之后的几年,我一直认为那个地方坐落在西藏,一直憧憬着日落金顶的壮阔景象,所以某一天我告诉我妈说,如果我考上了二本,就让我去西藏。同样我也告诉往后的每一个遇见的姑娘,我要去西藏。她们会说“哇喔,西藏啊,你真厉害。”虽然我依然骄傲,依然自豪,但那时候我更想听到的是“哇喔,西藏啊,带我去,带我去。”这会让我骄傲的同时,更加兴奋,更加热血,更加颤栗。后来,在我二十一岁的时候终于踏上了西藏这片热土。我热爱它,热爱它的天空,热爱它的淳朴,热爱纳木错,热爱脸上铺着高原红的藏族姑娘。这些是后话了。

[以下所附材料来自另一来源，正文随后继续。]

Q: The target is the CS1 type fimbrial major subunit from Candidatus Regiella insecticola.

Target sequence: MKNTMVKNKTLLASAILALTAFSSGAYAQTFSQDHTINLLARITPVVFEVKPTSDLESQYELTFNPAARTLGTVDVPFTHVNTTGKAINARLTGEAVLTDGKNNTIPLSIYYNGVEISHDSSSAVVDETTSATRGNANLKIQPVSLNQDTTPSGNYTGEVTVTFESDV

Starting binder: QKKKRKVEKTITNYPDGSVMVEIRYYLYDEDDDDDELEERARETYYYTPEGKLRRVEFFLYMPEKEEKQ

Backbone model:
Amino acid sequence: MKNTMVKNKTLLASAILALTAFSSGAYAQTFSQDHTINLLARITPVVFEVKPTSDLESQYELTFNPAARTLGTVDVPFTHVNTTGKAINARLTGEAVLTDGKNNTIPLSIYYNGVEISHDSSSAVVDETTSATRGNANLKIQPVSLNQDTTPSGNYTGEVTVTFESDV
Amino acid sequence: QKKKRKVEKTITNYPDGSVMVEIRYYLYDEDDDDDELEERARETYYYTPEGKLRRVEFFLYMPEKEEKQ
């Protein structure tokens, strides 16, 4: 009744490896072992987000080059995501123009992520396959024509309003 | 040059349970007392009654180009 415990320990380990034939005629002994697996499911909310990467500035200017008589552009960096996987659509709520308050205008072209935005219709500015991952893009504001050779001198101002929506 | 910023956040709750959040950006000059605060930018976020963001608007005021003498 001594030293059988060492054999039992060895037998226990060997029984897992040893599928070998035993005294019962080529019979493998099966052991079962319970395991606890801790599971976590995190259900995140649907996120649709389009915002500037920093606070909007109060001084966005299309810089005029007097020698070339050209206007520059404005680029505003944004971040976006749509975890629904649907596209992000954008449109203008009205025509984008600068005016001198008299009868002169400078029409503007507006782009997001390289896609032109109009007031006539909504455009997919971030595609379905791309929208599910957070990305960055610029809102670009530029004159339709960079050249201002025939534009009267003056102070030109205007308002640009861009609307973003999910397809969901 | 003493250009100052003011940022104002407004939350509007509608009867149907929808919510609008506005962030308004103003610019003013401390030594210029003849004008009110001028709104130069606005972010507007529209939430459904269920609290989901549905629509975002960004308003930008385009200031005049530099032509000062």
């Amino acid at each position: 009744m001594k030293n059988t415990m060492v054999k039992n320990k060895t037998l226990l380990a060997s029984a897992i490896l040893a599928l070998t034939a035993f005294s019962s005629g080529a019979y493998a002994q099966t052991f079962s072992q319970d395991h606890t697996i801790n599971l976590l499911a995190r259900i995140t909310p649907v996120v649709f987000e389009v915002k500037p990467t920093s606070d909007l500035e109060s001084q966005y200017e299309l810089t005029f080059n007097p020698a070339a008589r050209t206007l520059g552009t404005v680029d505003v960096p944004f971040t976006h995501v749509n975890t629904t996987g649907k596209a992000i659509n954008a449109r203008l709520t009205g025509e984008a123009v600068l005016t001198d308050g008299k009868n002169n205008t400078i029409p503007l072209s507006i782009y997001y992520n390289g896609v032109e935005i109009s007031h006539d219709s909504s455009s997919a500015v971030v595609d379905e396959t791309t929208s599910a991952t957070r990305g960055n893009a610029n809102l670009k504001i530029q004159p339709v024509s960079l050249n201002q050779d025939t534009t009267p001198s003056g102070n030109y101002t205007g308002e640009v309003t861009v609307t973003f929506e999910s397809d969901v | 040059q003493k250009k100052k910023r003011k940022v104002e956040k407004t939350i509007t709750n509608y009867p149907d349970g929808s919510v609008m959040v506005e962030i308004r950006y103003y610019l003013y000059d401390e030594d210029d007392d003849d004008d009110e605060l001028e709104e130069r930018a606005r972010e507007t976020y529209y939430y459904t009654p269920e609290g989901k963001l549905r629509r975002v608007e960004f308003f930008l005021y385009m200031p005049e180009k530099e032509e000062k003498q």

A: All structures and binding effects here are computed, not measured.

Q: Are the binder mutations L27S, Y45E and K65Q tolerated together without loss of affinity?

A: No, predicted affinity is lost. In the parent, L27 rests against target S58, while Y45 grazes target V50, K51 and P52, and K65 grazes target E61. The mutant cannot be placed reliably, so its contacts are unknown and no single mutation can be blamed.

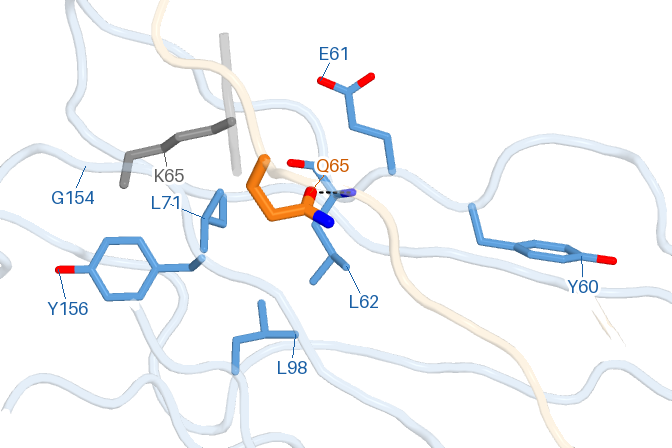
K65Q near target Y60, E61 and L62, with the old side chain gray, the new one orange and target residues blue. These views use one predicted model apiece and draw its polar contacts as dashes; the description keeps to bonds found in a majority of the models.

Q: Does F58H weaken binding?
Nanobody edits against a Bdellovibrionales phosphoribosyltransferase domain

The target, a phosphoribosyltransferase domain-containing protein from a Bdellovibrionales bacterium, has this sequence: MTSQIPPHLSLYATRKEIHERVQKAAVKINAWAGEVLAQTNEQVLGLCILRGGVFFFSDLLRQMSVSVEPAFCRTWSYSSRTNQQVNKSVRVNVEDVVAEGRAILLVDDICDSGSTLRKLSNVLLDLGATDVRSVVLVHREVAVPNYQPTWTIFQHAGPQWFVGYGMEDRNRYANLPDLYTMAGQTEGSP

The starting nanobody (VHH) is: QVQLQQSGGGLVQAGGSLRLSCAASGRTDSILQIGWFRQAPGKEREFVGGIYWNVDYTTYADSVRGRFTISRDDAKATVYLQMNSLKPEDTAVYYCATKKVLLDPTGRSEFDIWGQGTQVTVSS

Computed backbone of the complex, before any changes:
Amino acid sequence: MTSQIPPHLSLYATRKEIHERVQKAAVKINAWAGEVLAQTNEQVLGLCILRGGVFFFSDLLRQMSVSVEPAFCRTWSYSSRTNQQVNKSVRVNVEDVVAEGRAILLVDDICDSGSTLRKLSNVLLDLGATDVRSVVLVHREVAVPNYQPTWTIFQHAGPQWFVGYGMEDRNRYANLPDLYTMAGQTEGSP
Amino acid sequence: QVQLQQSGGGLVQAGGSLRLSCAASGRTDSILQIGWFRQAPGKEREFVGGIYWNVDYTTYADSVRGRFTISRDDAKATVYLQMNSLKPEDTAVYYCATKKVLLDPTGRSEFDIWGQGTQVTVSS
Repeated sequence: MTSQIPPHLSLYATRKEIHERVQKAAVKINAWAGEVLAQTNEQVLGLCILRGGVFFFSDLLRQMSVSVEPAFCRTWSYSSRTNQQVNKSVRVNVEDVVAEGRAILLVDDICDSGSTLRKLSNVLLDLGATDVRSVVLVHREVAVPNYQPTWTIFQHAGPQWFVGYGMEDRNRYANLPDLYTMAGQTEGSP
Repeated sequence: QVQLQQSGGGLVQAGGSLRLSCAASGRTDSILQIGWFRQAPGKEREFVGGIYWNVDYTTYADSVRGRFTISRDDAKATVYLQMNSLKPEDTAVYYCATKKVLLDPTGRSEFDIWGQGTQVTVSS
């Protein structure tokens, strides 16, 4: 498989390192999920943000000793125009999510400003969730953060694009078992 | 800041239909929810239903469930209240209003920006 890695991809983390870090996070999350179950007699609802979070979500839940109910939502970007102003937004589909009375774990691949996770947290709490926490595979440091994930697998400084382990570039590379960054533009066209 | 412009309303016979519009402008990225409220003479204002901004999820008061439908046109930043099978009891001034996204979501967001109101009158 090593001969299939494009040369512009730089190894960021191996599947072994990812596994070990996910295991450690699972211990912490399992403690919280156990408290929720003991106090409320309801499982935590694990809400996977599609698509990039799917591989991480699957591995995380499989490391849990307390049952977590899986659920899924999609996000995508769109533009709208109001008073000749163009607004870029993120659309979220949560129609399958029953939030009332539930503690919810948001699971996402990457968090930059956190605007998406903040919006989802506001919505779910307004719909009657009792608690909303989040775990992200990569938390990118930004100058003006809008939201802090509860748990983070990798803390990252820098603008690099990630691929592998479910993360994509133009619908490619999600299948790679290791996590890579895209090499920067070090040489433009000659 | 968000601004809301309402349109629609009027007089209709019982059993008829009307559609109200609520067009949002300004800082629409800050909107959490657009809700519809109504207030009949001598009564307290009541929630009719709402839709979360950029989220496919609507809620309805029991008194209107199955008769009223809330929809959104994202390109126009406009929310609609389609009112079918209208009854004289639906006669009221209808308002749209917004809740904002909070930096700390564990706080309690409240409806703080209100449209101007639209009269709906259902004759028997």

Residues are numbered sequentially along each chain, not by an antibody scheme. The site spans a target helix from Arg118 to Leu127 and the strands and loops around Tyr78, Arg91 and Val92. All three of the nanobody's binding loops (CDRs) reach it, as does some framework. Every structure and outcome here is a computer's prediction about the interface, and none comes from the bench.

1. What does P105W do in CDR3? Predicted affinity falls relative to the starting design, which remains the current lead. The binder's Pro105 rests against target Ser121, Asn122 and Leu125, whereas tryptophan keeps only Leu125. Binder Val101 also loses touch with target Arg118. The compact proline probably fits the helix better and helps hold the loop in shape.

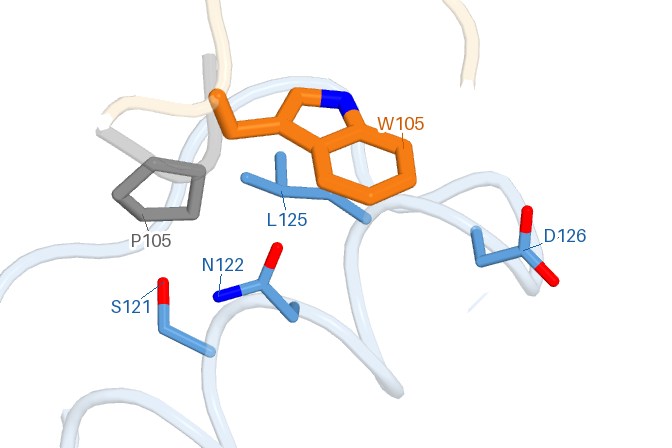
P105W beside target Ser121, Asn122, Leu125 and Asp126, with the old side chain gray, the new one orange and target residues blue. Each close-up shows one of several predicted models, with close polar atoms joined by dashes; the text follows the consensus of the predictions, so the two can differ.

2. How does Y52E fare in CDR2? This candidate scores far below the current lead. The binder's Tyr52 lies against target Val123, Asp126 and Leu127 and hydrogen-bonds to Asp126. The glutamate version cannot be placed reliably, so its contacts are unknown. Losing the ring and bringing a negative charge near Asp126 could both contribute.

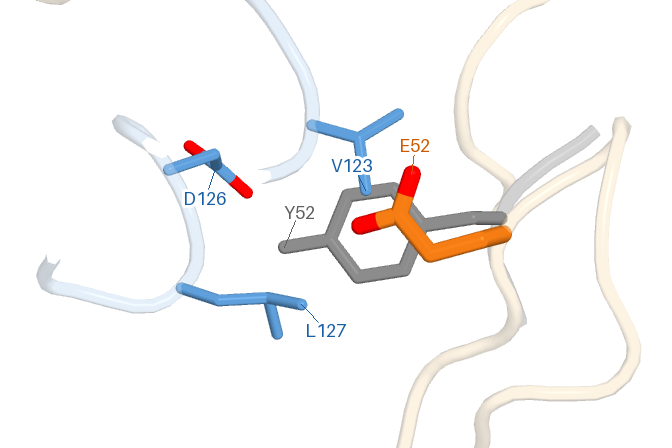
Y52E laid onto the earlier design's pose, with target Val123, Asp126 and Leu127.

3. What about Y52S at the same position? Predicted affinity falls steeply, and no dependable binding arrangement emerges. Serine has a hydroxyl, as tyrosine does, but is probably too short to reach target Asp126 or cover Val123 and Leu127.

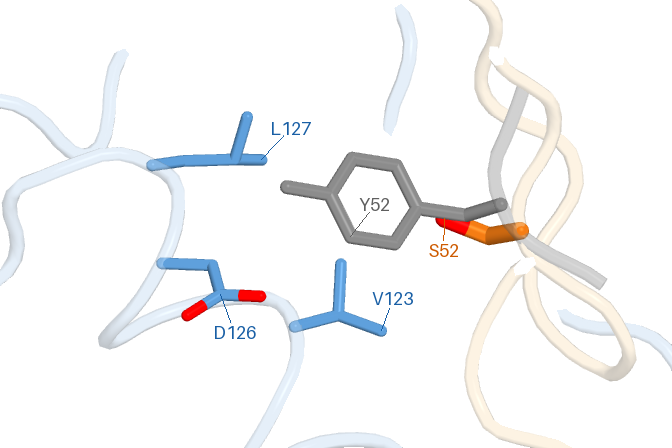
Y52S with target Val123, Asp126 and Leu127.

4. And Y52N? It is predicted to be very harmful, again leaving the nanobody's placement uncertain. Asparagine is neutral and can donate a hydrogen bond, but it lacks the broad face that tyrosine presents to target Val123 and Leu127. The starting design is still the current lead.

二十三岁,我毕业了,结束了学生时代。我对自己说“该送自己一个毕业旅行了,去看看色达吧。”然后做计划,看车票,定行程,做好了一切准备。没去成。去了海南,守海。那辆行驶了三十三个小时的火车,经过广东时是那一年我距离色达最近的时刻,我爱那一年的那趟火车,但是我无比憎恨那个三十三小时,硬座。

在海南的两年,在看着夕阳挂在椰子树上时,我总时不时的想起那个没去过的色达,想起第一次看到那张图片的时候,想起那些赞美我的姑娘,即使她们可能已经泯灭在了生活的洪流里,但我记住的只是她们赞美我时的她们。我相信那时候她们眼里的光是太阳光,不是灯光。那两年的生活也不讲了,以后会另起一篇。

十年后,我终于踏上了那片土地。在坐了两个小时飞机,两个小时火车,十三个小时的汽车以后,我终于带着心里那十万头草泥马进入了它。然后我在心里呐喊“去他妈的十年,去他妈的高反,去他妈的色达,老子来了。”那一刻,我也在心里泪奔“怎么没人赞美我了呀?怎么没有姑娘爱我了呀?怎么就过了这么久了?”然后和宝富吃完一顿牦牛火锅后沉沉地睡去。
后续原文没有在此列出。